[[ DATA FOR THIS EXERCISE open ]]

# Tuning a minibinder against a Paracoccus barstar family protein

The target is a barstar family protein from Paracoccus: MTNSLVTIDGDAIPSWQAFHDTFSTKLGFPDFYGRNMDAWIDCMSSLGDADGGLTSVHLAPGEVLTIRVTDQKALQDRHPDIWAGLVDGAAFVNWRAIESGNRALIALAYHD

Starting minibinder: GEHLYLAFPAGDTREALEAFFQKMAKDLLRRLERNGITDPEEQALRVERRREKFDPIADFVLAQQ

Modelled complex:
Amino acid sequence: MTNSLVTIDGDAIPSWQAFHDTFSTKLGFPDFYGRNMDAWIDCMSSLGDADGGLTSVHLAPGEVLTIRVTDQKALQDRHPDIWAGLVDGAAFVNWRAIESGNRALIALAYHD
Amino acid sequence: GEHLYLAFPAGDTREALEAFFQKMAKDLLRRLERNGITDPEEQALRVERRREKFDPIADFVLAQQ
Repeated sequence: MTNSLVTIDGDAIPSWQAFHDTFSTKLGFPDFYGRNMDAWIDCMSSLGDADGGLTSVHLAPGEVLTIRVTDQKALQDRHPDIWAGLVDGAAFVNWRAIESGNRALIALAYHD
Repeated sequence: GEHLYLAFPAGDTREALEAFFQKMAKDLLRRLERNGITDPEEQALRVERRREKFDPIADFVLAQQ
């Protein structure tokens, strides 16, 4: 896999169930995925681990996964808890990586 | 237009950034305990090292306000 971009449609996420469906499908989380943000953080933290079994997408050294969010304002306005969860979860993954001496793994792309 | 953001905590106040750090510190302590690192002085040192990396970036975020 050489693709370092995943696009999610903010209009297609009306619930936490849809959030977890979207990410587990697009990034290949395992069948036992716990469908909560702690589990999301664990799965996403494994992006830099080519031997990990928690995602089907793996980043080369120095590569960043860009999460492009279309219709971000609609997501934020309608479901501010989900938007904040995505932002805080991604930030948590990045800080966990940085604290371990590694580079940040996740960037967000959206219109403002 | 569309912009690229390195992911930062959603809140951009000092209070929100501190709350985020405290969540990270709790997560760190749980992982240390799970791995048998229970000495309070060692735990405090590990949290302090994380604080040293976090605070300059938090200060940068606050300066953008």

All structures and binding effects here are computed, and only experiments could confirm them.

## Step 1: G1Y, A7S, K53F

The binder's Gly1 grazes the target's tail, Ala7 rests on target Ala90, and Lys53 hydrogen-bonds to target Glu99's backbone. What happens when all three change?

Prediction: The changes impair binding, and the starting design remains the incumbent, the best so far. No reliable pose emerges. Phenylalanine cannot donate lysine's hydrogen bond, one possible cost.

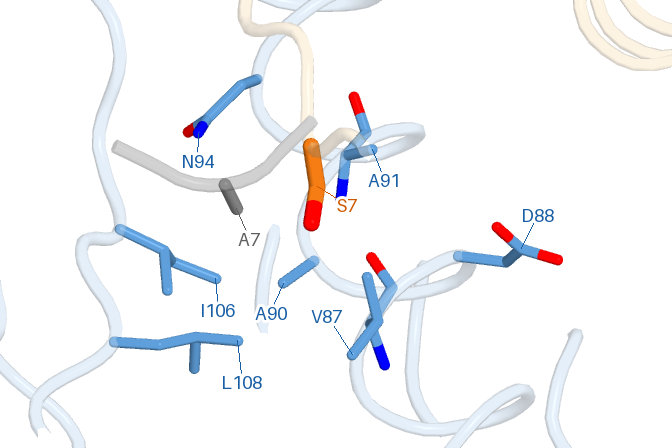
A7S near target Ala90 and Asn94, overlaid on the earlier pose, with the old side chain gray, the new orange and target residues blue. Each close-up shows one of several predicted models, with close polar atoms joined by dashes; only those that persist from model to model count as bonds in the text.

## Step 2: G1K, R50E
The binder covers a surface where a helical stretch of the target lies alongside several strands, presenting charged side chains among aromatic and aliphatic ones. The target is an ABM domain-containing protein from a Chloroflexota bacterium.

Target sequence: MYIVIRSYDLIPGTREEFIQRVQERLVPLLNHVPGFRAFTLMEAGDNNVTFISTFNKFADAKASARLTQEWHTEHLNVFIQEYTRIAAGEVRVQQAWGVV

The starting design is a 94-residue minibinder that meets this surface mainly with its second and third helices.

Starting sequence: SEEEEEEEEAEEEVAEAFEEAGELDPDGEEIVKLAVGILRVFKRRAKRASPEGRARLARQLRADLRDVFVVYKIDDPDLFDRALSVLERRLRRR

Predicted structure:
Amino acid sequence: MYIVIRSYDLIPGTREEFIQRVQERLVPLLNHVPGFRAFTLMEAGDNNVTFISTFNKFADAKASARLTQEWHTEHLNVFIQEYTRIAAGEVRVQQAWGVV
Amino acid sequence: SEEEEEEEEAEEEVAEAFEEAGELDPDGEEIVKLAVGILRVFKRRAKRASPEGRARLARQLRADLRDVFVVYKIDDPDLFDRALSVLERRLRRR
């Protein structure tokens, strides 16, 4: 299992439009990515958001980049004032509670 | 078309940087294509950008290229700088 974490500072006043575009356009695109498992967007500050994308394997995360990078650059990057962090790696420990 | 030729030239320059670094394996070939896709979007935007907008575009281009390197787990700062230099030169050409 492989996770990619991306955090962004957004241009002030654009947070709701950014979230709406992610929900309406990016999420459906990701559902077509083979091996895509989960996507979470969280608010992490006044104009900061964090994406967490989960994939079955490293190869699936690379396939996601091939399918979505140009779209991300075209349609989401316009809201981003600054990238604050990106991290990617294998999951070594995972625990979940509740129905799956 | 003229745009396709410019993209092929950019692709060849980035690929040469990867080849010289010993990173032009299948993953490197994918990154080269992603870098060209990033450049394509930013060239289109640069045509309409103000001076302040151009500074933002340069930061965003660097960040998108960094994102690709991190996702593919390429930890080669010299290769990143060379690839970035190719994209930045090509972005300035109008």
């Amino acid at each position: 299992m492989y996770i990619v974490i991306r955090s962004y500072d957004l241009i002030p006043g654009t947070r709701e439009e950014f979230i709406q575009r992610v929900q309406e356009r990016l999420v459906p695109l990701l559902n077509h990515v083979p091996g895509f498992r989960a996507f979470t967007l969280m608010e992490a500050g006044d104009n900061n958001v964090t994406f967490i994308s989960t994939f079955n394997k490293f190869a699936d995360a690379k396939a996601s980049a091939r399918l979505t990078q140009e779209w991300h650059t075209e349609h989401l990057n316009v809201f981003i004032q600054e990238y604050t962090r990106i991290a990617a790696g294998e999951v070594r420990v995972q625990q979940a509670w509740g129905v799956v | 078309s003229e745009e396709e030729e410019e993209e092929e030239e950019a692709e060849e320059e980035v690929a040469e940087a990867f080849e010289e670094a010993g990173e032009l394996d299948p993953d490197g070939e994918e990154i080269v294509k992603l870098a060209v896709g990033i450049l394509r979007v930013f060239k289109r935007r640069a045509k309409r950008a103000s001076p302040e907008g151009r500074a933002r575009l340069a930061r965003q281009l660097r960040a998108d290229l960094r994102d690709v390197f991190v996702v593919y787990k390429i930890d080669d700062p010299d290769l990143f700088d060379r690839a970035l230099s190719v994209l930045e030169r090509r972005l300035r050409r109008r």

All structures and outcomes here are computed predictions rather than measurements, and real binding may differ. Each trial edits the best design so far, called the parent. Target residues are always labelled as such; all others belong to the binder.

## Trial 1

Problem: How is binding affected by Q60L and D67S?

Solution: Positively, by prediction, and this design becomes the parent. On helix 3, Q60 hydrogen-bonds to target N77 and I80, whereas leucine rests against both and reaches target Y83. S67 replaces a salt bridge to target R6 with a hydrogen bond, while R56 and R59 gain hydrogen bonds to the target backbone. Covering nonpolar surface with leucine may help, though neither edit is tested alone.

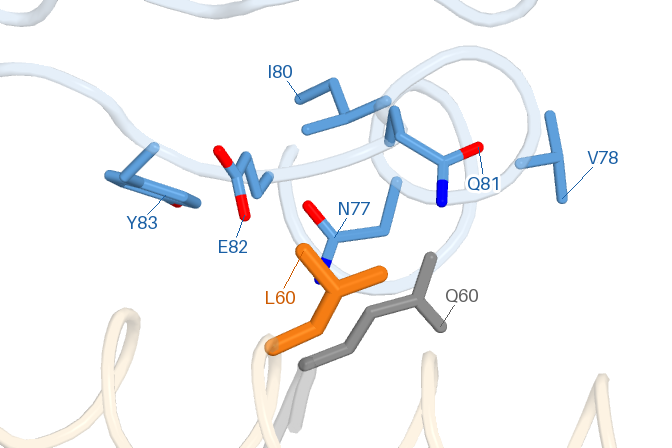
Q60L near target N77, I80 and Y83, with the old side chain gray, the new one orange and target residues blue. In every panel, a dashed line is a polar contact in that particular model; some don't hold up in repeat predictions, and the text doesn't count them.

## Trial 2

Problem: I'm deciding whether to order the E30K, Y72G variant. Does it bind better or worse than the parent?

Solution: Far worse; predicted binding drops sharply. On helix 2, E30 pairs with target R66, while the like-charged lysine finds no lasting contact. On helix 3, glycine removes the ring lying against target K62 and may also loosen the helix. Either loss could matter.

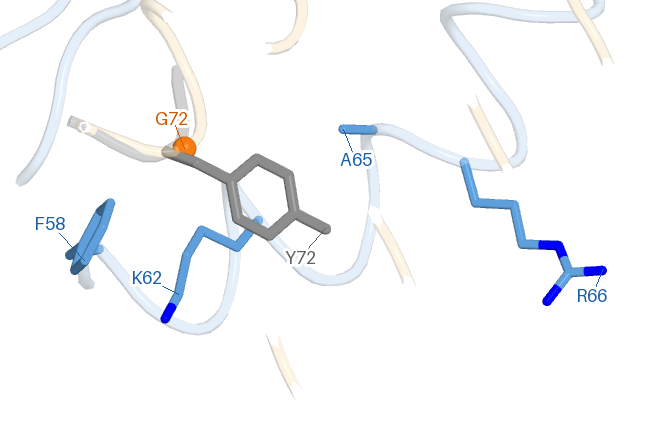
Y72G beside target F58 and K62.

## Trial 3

[[ DATA FOR THIS EXERCISE closed ]]

Only lines with the word "hydrogen" are wanted. Find and copy them from the records above.

The binder's Gly1 grazes the target's tail, Ala7 rests on target Ala90, and Lys53 hydrogen-bonds to target Glu99's backbone. What happens when all three change?
Prediction: The changes impair binding, and the starting design remains the incumbent, the best so far. No reliable pose emerges. Phenylalanine cannot donate lysine's hydrogen bond, one possible cost.
Solution: Positively, by prediction, and this design becomes the parent. On helix 3, Q60 hydrogen-bonds to target N77 and I80, whereas leucine rests against both and reaches target Y83. S67 replaces a salt bridge to target R6 with a hydrogen bond, while R56 and R59 gain hydrogen bonds to the target backbone. Covering nonpolar surface with leucine may help, though neither edit is tested alone.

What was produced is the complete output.